There is no "EM field in the context of Helmholtz decomposition". Helmholtz just says that every vector field $\vec V$ is decomposable as curl and gradient of two other fields, i.e.
$$\vec V = \vec \nabla \phi + \vec \nabla \times \vec A $$
You can do this for the electric or the magnetic field, of course, but this isn't particularly enlightening as to the nature of "the EM field". A field should behave nicely under transformations, and special relativity with its action on the electric and magnetic fields shows us that we should not add them together, but seek a quantity that transforms nicely under Lorentz transformations instead:
"The electromagnetic field" is equivalently the gauge four-potential $A$ (consisting of the scalar electrostatic potential in the temporal and the magnetic vector potential in the spatial entries) or its derivative, the field strength tensor $F = \mathrm{d}A$. Electric and magnetic fields become part of the tensor as
\begin{align}
F^{0i} & = E^i \\
F^{ij} & = \sum_k\epsilon^{ijk}B^k
\end{align}
This is "the EM field", but it has nothing to do with Helmholtz decomposition, since electromagnetism is properly looked at in the four-dimensional setting of special relativity, for which only the general Hodge decomposition may be applied, of which Helmholtz is a special case, but even this has nothing to do with it.
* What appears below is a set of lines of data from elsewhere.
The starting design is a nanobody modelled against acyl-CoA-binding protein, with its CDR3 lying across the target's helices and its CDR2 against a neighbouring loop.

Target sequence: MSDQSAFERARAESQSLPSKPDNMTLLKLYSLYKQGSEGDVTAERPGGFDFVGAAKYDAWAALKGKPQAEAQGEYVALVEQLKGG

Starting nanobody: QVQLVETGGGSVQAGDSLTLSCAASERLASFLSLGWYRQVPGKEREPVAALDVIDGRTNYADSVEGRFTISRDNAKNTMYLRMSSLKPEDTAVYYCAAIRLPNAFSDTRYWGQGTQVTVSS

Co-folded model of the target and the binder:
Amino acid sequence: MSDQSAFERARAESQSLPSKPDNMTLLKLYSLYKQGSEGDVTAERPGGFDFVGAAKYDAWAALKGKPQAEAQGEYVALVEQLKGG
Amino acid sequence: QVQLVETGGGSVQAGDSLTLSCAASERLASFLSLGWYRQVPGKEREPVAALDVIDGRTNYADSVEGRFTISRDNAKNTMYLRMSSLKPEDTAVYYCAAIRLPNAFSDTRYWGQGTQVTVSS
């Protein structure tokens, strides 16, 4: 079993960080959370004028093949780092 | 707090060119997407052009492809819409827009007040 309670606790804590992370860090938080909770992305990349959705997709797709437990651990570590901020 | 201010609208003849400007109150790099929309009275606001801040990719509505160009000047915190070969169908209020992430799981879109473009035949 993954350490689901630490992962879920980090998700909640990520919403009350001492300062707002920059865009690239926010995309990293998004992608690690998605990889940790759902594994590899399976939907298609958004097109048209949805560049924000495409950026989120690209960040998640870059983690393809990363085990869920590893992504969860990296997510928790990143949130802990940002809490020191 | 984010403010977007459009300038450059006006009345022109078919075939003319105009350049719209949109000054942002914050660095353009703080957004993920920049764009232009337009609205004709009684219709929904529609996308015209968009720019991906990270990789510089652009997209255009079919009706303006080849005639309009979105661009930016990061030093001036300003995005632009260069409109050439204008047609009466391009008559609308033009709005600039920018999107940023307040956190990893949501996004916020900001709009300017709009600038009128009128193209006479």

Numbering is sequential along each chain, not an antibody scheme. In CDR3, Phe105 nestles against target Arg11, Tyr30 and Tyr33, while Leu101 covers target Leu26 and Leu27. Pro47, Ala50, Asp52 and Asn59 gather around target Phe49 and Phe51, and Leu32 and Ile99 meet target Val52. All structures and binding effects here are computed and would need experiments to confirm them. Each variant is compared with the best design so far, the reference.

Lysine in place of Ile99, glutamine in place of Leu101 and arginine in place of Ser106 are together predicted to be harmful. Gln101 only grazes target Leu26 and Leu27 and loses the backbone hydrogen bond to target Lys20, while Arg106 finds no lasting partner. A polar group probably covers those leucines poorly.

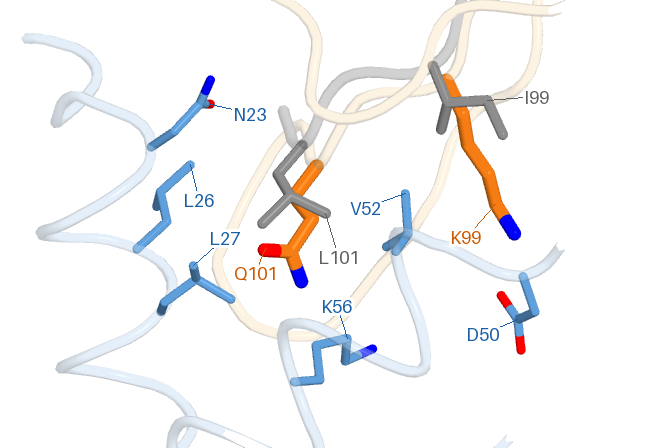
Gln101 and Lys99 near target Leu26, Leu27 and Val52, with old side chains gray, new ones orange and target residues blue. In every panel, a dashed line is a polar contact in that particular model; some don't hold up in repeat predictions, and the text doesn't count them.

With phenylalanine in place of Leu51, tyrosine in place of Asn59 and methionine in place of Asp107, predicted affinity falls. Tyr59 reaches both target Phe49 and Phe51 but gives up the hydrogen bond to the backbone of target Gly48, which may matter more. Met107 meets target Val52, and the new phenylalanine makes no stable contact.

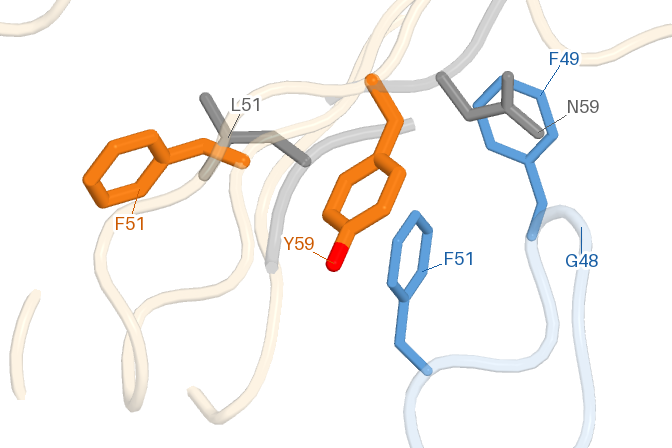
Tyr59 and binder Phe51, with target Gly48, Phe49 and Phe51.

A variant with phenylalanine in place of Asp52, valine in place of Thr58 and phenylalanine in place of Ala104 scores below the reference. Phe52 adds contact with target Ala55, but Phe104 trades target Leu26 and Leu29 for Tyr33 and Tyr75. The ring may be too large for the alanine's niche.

This EM field acts on the four-velocity, reproducing the Lorentz force by
$$ \frac{\mathrm{d}p}{\mathrm{d}t} = q F(u)$$
where $u$ is the four-velocity, and $(F(u))_\mu = F_{\mu\nu}u^\nu$.
Best Answer
As long as the field can be Fourier transformed, $$\tilde{\mathbf F}(\mathbf k) = \frac1{(2\pi)^{3/2}} \iiint e^{-i\mathbf k\cdot\mathbf r} \mathbf F(\mathbf r) d^3\mathbf r, $$ we can separate $\tilde{\mathbf F}$ into the longitudinal and traverse parts $$ \tilde{\mathbf F}(\mathbf k) = \tilde{\mathbf F}_\parallel(\mathbf k) + \tilde{\mathbf F}_\perp(\mathbf k)$$ where $$ \tilde{\mathbf F}_\parallel(\mathbf k) = \hat{\mathbf k} (\hat{\mathbf k}\cdot\tilde{\mathbf F}(\mathbf k)).$$ This makes $$ \mathbf k\cdot\tilde{\mathbf F}_\perp(\mathbf k) = 0, \quad \mathbf k\times\tilde{\mathbf F}_\parallel(\mathbf k) = 0,$$ which is equivalent to ($\mathbf k \mapsto -i\nabla$) $$ \nabla\cdot{\mathbf F}_\perp(\mathbf r) = 0, \quad \nabla\times{\mathbf F}_\parallel(\mathbf r) = 0,$$ when performing the inverse Fourier transform (again requiring it works). Thus shows $\mathbf F$ is split into a divergence-free part $\mathbf F_\perp$ and curl-free part $\mathbf F_\parallel$.